The filter that makes all this possible is foomatic-rip. This filter is long known to be vulnerable and has a number of quite old CVEs associated with it (CVE-2011-2964, CVE-2011-2967). The filter accepts any command passed under the FoomaticRIPCommandLine directive and directly executes them as a filter. I don’t think anyone needs to be explained on why that is a TERRIBLE IDEA. Even the developers of CUPS know about this but their hands are tied. The foomatic-rip filter is required to ensure that older printer models (before 2010) can still work.

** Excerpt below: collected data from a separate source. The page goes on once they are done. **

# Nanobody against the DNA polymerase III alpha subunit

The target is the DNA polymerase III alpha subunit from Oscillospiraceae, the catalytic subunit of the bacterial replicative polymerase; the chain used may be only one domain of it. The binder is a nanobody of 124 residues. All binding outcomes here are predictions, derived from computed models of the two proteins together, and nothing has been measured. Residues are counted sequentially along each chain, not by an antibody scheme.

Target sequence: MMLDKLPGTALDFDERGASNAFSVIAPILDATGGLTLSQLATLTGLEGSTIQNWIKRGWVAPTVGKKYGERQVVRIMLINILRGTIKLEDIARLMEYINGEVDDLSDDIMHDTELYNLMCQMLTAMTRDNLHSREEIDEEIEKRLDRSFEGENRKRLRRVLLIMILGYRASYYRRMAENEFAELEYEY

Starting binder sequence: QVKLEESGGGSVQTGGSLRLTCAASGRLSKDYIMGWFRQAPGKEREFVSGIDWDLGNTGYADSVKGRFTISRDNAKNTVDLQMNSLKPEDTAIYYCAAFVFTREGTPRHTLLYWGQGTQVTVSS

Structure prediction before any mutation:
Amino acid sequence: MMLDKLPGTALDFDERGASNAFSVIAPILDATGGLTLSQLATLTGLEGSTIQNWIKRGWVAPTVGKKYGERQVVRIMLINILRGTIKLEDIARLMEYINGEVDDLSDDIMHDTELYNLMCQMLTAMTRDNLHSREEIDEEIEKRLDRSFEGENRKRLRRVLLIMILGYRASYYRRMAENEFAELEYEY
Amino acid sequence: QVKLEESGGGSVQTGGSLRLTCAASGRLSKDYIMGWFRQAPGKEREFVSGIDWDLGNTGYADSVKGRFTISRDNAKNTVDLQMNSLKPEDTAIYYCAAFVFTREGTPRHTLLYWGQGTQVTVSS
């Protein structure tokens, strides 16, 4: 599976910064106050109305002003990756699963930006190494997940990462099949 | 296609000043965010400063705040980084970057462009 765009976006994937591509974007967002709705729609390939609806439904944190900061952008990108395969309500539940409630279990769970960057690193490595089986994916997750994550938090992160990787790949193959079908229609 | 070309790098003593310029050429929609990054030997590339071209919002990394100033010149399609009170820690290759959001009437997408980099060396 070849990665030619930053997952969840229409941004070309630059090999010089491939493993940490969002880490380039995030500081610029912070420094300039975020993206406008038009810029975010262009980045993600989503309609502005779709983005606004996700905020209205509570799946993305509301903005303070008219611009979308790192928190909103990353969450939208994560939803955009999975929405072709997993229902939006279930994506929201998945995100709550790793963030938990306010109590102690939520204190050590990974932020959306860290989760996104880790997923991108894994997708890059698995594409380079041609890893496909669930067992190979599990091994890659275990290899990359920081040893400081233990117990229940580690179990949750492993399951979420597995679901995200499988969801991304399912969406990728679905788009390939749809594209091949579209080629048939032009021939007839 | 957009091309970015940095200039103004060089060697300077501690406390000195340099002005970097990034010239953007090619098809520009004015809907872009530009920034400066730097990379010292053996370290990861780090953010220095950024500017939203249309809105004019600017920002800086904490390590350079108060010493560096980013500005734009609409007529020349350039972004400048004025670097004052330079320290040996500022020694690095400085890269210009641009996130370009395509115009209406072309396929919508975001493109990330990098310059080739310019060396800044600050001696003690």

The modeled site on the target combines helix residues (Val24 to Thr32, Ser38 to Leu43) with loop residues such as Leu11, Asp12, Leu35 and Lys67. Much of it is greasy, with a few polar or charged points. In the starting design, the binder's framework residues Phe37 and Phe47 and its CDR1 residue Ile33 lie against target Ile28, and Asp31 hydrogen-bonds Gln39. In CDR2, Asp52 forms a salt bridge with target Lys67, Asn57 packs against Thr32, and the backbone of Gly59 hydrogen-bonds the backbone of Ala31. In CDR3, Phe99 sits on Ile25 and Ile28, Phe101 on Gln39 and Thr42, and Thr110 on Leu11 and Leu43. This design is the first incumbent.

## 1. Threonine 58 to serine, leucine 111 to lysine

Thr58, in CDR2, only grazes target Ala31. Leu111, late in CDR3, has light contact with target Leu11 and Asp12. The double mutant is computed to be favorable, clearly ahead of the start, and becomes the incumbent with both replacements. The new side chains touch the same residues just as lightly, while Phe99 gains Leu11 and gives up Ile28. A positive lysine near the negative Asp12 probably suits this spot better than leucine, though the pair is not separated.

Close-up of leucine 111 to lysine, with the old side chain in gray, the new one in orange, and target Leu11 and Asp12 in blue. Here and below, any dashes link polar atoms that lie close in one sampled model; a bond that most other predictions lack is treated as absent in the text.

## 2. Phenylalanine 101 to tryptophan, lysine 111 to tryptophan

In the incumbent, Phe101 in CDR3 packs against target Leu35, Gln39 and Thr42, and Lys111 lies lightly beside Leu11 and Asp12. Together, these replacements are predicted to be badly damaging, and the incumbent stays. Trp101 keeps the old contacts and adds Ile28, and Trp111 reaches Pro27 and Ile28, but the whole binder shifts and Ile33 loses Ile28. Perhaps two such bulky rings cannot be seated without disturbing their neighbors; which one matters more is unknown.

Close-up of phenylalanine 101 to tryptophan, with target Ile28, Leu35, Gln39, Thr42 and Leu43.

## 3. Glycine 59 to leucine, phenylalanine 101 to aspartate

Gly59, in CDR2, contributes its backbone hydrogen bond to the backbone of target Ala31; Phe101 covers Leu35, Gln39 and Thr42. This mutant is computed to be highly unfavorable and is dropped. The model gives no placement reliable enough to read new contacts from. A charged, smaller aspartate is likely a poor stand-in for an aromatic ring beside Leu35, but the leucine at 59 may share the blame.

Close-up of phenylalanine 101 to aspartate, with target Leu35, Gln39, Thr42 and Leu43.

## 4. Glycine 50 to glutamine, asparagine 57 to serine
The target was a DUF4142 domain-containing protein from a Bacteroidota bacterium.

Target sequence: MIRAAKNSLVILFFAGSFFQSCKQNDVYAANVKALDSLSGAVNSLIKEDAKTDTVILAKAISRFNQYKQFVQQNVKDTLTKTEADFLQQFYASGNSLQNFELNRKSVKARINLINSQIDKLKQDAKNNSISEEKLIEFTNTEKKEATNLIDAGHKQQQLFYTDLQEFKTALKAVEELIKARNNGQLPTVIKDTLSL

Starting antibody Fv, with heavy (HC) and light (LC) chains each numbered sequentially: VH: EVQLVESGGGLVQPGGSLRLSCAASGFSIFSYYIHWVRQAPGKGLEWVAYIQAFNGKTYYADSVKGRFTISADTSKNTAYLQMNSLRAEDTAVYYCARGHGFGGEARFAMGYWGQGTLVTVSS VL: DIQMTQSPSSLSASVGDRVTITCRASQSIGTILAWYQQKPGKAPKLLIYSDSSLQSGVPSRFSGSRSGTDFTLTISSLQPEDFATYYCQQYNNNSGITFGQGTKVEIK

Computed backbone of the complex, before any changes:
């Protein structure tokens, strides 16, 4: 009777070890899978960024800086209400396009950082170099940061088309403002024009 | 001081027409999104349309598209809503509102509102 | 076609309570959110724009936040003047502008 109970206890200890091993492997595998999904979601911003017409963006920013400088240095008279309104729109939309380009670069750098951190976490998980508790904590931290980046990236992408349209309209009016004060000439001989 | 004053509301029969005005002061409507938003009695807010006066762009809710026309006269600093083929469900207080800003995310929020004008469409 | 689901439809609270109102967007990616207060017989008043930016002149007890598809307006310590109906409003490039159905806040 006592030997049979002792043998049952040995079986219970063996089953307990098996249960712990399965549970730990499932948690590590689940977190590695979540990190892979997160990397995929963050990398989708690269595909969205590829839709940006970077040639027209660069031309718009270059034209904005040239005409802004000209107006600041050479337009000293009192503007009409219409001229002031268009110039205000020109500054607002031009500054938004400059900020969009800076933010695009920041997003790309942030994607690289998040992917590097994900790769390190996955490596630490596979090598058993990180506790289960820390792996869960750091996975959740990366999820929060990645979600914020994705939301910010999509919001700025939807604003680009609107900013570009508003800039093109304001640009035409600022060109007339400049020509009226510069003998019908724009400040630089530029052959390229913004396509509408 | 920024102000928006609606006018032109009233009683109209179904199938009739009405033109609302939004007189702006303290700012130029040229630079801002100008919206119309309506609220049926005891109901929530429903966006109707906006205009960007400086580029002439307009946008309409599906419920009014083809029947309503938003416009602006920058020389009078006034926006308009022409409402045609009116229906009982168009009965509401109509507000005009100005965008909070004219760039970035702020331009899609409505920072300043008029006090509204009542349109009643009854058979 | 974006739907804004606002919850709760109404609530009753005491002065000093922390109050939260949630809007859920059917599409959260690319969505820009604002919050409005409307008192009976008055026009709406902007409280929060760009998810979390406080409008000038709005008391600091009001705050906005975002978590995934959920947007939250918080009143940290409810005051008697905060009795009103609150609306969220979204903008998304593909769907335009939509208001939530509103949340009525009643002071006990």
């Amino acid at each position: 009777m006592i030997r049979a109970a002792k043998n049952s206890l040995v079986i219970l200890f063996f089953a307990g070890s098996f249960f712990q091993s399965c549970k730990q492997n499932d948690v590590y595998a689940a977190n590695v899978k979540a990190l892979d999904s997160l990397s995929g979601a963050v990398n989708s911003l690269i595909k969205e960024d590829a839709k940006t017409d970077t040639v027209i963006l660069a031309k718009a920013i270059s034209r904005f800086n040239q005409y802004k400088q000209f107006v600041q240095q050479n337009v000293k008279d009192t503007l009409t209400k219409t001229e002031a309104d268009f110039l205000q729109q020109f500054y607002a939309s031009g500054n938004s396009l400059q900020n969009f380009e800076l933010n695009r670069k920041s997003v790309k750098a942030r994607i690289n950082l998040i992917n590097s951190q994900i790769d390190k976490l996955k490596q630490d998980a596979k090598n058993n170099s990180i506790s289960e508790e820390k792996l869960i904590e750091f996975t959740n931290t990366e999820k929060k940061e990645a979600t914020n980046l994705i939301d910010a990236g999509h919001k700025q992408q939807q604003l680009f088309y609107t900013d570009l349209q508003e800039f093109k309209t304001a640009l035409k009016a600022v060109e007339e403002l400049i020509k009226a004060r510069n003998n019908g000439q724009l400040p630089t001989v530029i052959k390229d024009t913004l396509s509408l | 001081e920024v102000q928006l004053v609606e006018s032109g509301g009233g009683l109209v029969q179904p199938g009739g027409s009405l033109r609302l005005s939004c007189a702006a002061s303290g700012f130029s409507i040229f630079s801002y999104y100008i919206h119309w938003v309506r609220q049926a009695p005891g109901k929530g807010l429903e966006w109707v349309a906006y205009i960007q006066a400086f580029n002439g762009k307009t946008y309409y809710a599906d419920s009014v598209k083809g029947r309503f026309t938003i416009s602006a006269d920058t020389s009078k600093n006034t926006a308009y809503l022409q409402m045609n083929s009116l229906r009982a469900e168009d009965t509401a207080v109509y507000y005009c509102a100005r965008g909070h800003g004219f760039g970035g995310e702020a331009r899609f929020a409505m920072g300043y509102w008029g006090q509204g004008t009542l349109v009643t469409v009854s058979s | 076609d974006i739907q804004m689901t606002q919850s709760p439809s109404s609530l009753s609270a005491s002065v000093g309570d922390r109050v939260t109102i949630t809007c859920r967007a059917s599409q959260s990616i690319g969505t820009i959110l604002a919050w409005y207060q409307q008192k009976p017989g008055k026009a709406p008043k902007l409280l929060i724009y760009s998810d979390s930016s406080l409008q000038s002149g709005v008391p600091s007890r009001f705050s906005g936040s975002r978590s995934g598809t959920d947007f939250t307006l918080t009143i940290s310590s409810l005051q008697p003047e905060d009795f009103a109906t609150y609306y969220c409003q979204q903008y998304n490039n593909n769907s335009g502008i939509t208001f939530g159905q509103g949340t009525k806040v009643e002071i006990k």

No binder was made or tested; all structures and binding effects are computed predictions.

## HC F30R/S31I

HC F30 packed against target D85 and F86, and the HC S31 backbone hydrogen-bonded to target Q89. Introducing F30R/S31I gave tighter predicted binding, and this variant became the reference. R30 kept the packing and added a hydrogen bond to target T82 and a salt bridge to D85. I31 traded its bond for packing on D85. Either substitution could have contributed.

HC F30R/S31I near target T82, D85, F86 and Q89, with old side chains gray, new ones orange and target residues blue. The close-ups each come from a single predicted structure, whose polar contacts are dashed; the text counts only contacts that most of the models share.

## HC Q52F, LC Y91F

Having total control over the what command gets executed as a filter is pretty much game over. However, the filter only gets excuted when the victim chooses to print using the attacker’s malicious printer. While some people can be vigilant and notice a printer out of place in a list, the attacker can name their printer Save as PDF, HP Deskjet or any of the common printers and most people would not pay close attention to the option they are choosing.

Conclusion

At the time of writing this blog, there is no official fix to this vulnerability. The best that we can do for now is to disable CUPS on the local system unless you need to print. It is also possible to configure which IP addresses can connect to the CUPS server by editing /etc/cups/cups-browsed.conf. Blocking all traffic to port 631 would also prevent any of this from happening. The abliity of an attacker to perform this attack via the internet (as long as the device is reachable) makes it that much more dangerous.

I hope you found this read interesting and learnt something out of it. I highly recommend reading Simone’s original blog post. It goes into much more details about the codebase and the steps he took to find this attack path. Thanks for reading! See you in the next one.